--- AIM OF THE EXERCISE ---
In the entries below, begin at the line that has "F17R is shown", stop after the line that has "## Trial 4: Y50F+G54A+D71N", and output those lines exactly with no pictures.

--- DATA SUPPLIED ---
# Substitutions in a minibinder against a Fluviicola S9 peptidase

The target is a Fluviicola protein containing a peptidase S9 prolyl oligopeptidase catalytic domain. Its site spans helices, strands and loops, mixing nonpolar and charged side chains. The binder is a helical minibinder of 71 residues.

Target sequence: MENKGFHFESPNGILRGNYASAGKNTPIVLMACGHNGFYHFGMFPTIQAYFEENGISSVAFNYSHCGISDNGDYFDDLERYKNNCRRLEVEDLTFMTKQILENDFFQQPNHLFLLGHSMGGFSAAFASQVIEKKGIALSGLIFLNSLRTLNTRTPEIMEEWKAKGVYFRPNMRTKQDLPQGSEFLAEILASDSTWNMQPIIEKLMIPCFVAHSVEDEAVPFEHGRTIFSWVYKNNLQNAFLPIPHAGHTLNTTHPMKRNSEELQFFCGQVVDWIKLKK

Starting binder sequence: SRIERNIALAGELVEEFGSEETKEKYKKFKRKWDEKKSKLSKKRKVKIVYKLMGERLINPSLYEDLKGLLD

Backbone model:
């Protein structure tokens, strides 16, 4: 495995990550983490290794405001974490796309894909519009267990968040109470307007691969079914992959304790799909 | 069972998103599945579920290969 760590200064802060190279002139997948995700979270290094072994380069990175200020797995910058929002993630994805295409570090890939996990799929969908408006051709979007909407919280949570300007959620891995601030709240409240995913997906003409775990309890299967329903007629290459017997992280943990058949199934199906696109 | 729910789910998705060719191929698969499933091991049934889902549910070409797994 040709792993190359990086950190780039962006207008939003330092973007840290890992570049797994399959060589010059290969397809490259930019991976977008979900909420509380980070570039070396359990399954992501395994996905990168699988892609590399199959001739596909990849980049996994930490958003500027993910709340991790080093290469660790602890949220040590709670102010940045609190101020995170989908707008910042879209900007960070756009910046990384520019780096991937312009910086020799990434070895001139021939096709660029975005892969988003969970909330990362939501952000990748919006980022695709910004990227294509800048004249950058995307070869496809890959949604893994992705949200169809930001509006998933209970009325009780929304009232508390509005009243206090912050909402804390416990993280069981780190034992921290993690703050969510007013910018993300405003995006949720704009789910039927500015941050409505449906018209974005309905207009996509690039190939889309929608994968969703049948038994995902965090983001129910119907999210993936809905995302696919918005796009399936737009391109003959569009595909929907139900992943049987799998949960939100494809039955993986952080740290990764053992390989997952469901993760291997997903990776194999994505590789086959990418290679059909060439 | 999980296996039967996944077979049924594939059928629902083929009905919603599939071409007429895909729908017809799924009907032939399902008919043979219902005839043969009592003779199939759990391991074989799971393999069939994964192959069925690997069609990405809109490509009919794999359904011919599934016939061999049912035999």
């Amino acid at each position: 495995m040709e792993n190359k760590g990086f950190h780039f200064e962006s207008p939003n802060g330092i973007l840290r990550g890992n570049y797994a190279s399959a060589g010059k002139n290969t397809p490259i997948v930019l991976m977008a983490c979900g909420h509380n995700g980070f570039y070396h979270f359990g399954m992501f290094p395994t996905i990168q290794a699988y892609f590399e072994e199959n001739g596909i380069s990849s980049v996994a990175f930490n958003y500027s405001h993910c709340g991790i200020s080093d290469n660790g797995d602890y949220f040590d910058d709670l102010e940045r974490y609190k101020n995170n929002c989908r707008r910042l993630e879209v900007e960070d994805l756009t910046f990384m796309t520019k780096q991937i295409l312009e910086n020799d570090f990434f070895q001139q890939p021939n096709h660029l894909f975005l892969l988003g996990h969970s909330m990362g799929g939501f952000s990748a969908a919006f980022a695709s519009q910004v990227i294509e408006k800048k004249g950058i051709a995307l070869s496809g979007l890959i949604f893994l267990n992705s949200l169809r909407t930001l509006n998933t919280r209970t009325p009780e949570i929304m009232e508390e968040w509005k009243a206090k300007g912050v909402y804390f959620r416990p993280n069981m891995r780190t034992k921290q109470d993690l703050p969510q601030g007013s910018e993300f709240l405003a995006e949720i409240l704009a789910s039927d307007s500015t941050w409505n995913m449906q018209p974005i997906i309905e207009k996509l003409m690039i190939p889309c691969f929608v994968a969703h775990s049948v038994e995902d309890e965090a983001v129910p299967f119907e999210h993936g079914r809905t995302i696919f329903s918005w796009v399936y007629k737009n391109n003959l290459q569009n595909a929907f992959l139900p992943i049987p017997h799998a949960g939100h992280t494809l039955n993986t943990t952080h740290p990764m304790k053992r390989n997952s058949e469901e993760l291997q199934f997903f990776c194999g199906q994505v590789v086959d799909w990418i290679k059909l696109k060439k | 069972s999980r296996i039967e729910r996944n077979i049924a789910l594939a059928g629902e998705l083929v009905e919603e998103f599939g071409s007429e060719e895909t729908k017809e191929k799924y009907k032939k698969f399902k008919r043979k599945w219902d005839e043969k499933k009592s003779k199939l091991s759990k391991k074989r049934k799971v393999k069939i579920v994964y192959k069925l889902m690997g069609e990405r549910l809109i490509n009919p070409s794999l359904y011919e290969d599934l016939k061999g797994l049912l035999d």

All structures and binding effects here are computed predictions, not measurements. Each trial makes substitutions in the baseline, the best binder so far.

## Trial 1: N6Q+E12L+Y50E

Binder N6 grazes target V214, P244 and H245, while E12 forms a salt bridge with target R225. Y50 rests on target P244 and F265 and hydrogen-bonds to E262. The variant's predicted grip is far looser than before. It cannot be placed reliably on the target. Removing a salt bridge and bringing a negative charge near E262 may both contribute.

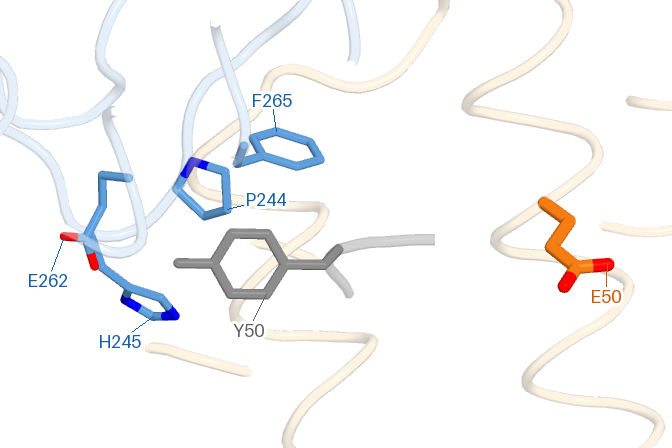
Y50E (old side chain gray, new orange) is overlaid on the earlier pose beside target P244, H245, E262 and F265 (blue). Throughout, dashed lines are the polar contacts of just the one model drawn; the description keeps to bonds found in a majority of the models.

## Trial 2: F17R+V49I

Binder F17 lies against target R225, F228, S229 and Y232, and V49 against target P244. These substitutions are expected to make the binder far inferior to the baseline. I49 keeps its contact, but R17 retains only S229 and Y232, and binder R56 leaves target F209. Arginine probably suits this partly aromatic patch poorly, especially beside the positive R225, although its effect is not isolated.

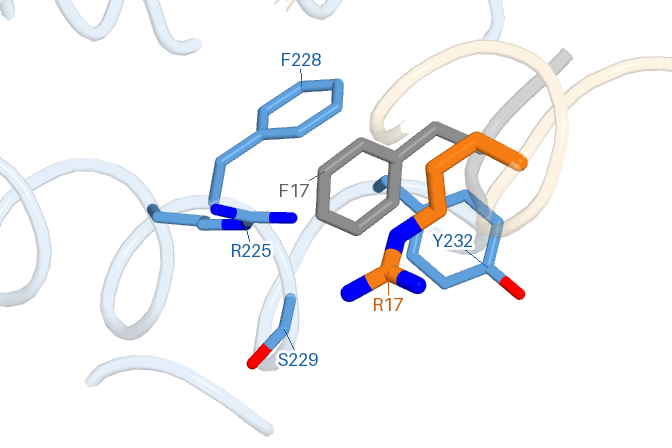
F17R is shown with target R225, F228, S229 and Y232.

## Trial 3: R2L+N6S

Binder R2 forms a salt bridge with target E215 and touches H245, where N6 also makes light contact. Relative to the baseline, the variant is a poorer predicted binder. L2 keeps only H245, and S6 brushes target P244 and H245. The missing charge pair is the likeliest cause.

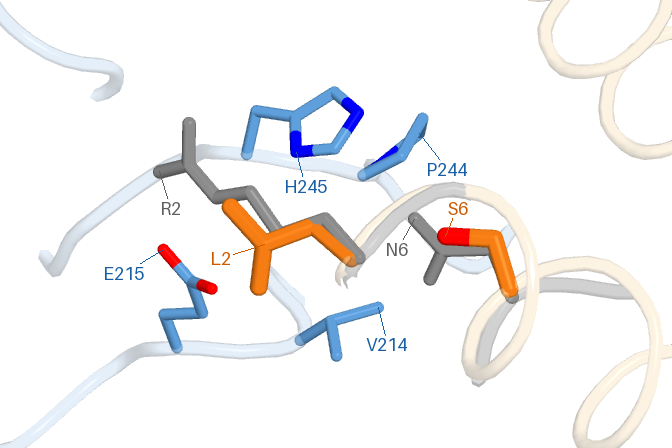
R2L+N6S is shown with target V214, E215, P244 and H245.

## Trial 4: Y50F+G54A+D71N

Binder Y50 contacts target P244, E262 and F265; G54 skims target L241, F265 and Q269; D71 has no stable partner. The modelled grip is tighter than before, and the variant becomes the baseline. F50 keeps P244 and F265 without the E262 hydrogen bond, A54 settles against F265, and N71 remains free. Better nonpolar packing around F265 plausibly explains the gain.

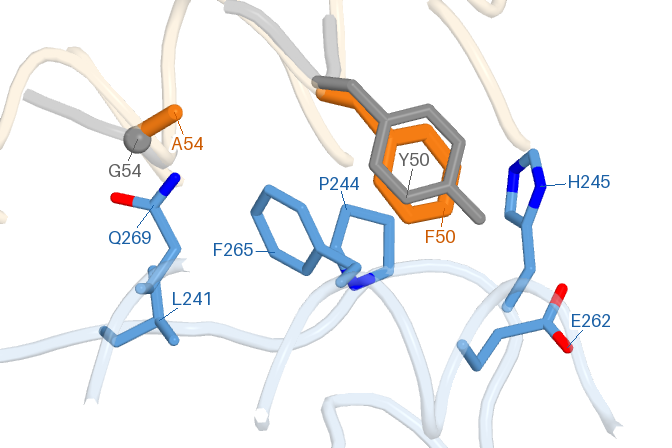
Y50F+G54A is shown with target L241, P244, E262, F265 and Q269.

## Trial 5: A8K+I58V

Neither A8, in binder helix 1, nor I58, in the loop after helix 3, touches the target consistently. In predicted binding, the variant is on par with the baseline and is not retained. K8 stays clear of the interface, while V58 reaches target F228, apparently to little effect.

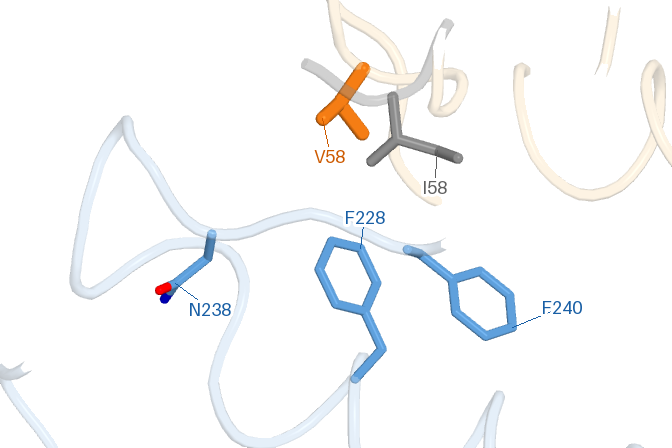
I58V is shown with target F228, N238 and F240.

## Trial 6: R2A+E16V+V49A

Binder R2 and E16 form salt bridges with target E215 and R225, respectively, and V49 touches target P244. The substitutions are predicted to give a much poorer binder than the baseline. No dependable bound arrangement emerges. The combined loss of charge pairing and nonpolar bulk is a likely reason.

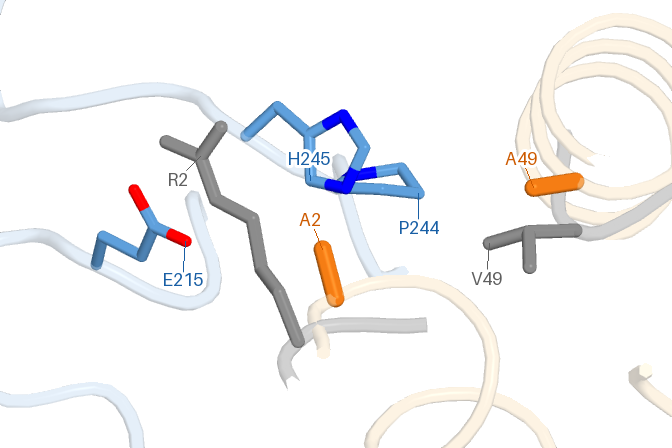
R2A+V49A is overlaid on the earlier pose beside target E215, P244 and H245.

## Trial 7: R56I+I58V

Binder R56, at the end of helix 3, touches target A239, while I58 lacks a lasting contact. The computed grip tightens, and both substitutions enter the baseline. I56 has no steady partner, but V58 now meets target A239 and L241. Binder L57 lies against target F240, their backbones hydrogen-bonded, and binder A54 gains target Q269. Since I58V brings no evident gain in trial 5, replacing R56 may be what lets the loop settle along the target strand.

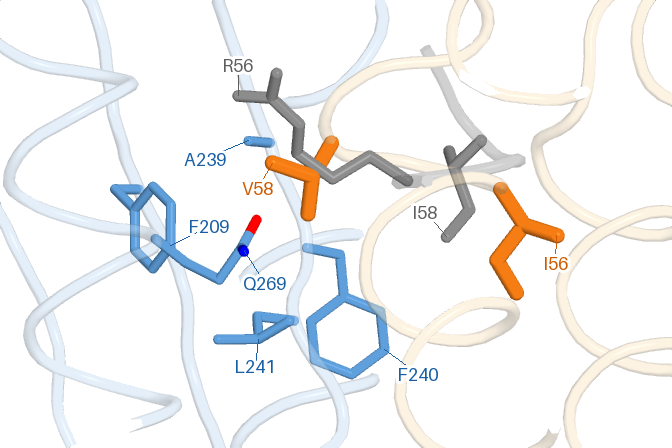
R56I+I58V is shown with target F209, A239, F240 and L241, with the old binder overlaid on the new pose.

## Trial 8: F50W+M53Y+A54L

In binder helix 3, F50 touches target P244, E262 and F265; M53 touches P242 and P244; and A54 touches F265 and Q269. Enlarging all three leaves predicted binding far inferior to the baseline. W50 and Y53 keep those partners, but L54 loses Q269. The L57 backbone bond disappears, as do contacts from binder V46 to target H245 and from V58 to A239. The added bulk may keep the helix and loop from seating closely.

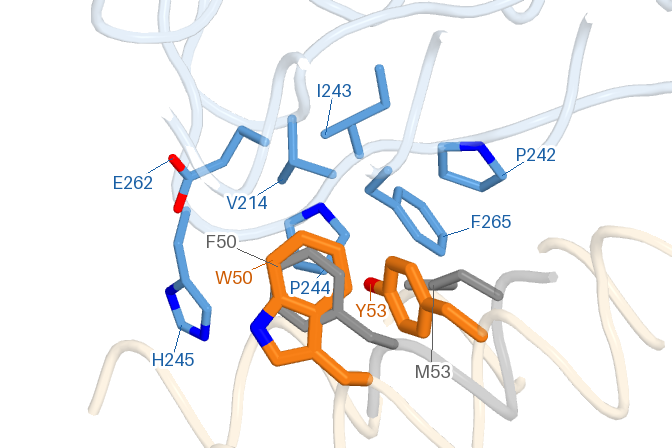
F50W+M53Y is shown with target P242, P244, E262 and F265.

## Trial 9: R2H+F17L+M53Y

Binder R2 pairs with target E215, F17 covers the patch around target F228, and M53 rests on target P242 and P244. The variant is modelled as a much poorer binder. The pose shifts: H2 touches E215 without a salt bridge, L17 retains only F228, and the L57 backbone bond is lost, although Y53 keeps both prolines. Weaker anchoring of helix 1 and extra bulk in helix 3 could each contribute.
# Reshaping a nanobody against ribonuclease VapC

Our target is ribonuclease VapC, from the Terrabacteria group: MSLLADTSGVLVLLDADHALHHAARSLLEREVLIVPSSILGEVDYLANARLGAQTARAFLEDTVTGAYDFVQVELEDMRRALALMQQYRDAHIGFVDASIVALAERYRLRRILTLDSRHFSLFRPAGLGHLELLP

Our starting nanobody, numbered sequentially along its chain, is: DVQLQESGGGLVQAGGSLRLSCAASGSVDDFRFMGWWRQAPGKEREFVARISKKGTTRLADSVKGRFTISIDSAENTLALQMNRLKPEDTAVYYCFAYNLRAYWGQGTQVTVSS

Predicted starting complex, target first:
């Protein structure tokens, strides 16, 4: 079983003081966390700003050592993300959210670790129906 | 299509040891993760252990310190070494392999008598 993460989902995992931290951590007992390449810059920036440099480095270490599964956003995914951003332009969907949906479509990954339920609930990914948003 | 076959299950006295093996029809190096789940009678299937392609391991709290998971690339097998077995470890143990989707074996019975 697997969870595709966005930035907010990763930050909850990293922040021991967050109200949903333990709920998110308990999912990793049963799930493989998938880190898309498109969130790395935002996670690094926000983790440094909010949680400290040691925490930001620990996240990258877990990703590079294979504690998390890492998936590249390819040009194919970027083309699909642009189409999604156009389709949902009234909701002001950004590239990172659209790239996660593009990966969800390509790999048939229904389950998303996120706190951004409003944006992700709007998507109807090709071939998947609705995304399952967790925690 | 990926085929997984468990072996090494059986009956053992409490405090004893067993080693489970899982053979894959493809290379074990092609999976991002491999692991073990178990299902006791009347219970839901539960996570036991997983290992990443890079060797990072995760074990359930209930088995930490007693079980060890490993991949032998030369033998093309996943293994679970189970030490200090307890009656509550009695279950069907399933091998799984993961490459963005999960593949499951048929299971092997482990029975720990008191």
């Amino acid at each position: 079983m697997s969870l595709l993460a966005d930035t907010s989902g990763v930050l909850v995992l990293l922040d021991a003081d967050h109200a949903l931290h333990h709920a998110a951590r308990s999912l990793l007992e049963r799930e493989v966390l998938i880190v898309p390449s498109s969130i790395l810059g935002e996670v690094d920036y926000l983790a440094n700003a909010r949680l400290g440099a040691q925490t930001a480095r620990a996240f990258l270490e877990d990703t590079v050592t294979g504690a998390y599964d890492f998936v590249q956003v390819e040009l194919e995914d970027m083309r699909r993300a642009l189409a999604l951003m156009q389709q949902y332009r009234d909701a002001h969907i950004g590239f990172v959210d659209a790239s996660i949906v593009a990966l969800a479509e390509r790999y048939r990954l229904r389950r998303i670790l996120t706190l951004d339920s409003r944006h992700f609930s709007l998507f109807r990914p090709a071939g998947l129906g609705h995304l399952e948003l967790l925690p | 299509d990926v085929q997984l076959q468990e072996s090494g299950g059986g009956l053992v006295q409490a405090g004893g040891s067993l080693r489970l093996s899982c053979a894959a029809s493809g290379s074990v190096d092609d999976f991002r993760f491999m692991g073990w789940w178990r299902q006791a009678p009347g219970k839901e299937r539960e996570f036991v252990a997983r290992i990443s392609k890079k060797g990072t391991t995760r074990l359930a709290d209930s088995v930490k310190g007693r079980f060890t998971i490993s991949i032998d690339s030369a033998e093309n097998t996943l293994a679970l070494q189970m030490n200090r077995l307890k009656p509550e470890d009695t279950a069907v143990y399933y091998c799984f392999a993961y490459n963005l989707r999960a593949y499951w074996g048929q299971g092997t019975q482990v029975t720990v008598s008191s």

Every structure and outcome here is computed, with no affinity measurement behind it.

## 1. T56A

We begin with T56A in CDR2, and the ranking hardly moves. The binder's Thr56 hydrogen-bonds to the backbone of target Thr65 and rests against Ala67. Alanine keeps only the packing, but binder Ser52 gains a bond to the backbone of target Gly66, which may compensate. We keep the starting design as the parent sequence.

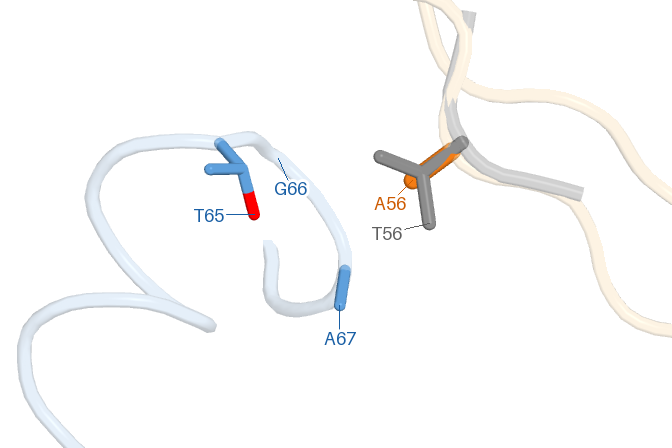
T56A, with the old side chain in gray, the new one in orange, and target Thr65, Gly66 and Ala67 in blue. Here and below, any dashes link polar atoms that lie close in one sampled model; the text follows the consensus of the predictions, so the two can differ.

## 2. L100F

--- EXPECTED ANSWER ---
F17R is shown with target R225, F228, S229 and Y232.

## Trial 3: R2L+N6S

Binder R2 forms a salt bridge with target E215 and touches H245, where N6 also makes light contact. Relative to the baseline, the variant is a poorer predicted binder. L2 keeps only H245, and S6 brushes target P244 and H245. The missing charge pair is the likeliest cause.

R2L+N6S is shown with target V214, E215, P244 and H245.

## Trial 4: Y50F+G54A+D71N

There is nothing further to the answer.